Commercio: addio a shopping nei super festivi in Sicilia, pronta norma in Finanziaria (2)

(AdnKronos) – “Le aperture indiscriminate non hanno portato vantaggi, è aumentata solo la precarietà” denunciano Filcams, Fisascat e Uiltucs. Insomma per i sindacati le liberalizzazioni non hanno creato le condizioni per una crescita dell’occupazione, ma solo “uno svilimento della qualità del lavoro in nome del profitto e del business”. I diritti dei lavoratori, denunciano le tre sigle sindacali, sono stati “calpestati da una sfrenata deregulation che costringe a turni massacranti” e alla rinuncia al “sacrosanto diritto ai riposi festivi”. A Enti locali e Regione le parti sociali chiedono di sedersi attorno a un tavolo per discutere di una regolamentazione delle aperture che non è più procrastinabile. “Dalla Regione non abbiamo avuto alcun riscontro e dall’assessore alle Attività produttive il silenzio più totale” attacca il segretario regionale della Fisascat Cisl, Mimma Calabrò.

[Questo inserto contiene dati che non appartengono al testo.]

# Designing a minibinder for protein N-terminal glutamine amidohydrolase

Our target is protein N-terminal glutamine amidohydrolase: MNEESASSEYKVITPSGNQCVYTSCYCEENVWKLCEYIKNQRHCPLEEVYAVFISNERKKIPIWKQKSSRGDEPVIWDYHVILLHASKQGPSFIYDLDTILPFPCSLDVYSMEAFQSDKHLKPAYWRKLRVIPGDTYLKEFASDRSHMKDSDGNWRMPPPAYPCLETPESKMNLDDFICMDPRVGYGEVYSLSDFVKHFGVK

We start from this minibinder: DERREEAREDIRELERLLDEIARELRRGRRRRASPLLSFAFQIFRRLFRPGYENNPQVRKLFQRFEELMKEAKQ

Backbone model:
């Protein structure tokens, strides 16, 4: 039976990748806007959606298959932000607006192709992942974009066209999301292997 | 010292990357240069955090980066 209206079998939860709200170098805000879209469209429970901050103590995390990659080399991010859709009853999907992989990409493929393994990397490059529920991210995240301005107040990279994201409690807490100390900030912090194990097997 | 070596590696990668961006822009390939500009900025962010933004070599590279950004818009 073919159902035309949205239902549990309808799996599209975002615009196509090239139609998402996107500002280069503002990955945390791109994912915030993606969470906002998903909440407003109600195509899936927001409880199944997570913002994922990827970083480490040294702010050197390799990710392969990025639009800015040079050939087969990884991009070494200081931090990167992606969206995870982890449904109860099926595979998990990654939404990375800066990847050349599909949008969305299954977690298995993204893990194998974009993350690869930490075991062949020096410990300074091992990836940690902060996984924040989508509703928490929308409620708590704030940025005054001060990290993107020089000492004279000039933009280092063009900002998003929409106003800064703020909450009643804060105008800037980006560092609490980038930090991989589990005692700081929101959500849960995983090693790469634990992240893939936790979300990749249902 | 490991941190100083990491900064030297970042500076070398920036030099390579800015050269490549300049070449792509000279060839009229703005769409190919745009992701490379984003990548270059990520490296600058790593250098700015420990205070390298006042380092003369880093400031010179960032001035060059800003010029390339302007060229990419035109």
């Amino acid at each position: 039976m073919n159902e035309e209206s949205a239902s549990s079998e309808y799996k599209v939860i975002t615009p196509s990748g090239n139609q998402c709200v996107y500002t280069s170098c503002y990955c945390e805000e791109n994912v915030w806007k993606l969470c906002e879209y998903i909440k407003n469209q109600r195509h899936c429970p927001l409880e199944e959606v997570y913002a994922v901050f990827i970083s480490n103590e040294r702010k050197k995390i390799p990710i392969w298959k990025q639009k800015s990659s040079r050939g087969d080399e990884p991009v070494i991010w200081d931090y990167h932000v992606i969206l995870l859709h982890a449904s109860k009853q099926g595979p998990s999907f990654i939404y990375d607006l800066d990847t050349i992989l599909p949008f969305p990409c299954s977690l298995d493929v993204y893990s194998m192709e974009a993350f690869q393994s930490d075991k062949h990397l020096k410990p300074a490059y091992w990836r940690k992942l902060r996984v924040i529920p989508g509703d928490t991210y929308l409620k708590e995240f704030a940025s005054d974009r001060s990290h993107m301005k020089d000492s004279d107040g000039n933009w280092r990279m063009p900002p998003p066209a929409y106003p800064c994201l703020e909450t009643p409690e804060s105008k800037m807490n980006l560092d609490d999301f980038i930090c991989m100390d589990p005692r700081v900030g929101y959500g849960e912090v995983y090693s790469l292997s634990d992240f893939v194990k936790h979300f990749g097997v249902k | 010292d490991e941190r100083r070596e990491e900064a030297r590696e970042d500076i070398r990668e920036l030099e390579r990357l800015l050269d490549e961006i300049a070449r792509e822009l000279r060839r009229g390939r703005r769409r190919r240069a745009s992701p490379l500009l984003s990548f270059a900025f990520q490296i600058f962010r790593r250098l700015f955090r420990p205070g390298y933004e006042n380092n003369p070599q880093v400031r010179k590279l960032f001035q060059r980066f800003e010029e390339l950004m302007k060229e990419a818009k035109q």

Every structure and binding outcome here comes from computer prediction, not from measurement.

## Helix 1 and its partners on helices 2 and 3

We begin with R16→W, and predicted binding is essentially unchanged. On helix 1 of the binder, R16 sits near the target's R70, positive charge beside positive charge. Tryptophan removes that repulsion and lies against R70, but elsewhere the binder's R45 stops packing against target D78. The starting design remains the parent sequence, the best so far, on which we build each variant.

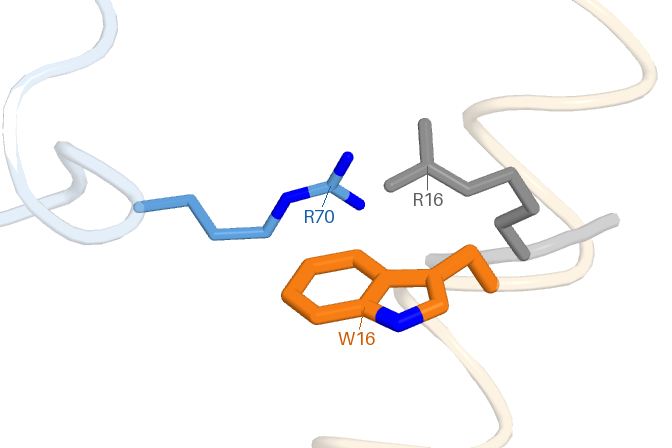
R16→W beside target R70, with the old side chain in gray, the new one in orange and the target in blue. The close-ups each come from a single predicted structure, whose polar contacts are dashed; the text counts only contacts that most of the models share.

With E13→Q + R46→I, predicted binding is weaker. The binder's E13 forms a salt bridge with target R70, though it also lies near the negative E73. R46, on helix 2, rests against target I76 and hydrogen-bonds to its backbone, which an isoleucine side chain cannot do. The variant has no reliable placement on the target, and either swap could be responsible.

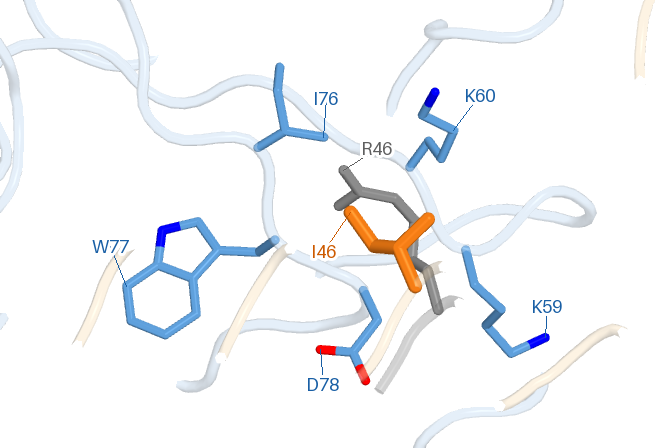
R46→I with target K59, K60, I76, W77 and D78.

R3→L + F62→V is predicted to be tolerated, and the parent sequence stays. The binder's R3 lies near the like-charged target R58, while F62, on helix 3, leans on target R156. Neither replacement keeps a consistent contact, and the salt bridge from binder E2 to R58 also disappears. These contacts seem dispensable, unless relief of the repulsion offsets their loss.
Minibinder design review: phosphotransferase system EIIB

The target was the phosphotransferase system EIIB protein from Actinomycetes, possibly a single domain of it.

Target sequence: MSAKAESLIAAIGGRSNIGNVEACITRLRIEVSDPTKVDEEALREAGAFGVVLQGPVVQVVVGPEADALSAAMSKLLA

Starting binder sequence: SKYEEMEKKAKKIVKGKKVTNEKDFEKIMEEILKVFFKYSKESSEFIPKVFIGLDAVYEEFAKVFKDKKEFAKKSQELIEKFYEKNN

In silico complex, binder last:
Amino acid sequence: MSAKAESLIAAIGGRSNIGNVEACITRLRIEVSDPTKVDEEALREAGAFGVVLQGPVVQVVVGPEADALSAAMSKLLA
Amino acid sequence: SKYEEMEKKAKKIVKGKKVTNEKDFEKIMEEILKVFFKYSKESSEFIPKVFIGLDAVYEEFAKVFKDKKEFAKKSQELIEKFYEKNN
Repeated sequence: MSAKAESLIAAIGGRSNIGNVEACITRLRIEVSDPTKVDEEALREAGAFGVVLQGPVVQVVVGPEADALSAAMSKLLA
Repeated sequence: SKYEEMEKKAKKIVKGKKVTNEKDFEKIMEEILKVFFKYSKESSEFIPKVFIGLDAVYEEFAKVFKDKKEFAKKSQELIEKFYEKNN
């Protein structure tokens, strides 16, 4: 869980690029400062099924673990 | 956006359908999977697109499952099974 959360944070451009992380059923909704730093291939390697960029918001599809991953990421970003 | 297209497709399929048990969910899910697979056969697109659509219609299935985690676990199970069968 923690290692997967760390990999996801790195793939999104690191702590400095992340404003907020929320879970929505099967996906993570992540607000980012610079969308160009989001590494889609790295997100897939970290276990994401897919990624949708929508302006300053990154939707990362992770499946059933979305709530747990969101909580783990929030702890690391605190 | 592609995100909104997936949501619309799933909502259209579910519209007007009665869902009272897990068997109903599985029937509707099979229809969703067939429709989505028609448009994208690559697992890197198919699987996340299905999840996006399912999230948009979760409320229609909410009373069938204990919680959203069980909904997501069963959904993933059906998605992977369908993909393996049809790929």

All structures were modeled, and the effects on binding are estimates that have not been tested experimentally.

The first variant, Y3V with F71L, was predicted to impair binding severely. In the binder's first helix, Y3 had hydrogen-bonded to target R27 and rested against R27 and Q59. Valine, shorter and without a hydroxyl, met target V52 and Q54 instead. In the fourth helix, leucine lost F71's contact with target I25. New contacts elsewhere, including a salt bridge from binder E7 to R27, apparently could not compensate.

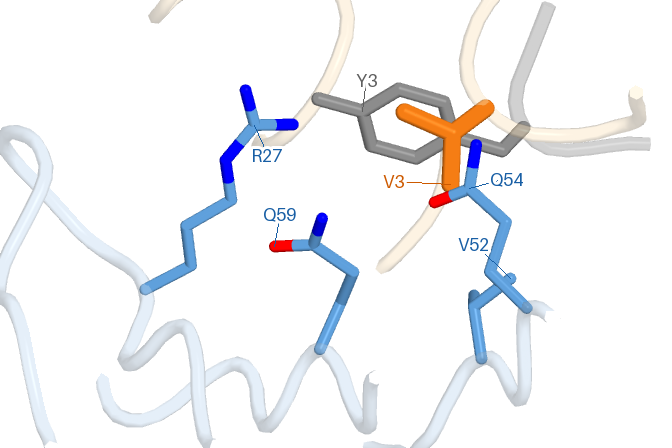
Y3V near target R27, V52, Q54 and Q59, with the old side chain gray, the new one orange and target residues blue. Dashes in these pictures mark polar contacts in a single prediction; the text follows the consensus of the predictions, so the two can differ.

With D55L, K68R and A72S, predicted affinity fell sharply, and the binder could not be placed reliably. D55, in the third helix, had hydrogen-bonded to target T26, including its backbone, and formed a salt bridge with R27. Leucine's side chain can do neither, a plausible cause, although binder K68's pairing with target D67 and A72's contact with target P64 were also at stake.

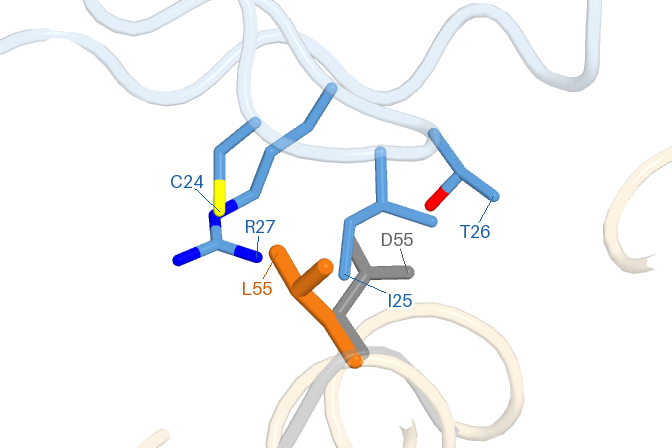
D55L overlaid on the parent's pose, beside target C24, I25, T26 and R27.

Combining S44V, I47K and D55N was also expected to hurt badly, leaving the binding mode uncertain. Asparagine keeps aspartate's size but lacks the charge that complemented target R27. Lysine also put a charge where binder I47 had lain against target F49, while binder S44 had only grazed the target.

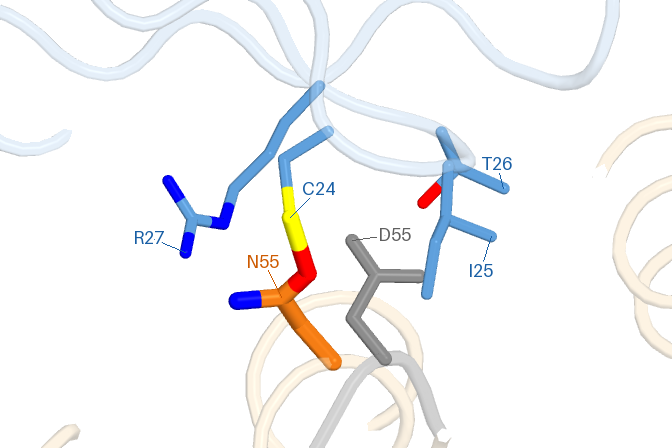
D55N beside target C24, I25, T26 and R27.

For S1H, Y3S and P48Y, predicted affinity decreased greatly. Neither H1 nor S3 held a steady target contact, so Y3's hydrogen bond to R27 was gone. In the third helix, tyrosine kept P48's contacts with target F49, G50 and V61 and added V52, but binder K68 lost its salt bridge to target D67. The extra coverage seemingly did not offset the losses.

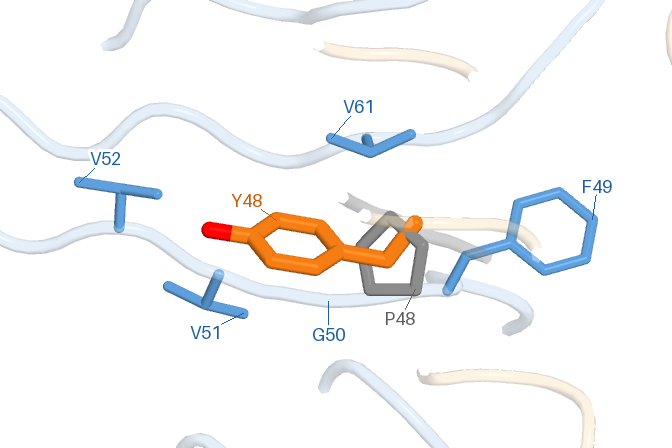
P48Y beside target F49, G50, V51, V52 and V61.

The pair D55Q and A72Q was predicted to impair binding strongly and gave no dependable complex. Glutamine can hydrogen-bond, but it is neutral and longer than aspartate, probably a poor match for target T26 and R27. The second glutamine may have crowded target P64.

Accuse che lo stesso assessore respinge al mittente. “Nessun silenzio” dice Turano, per il quale è “quanto meno bizzarro che chi mi ha attaccato per il decreto sui panificatori che indica la prima e la terza domenica come giornate di chiusura obbligatoria, oggi rivendichi quello stesso diritto per il comparto del commercio. In ogni caso io sono sempre disponibile a un confronto con associazioni di categoria e sindacati”. E per far fronte alla crisi del settore rispetto alla quale le liberalizzazioni si sono rivelate una falsa soluzione l’esponente della Giunta Musumeci si dice pronto a un “confronto serrato” con associazioni di categoria e sindacati per “condividere un percorso”. “Tra le priorità del Governo regionale ‘ conclude l’assessore alle Attività produttive ‘ c’è proprio il dialogo con la grande distribuzione e le associazioni di categoria per capire come intervenire a sostegno dei prodotti tipici locali e a garanzia dei lavoratori”.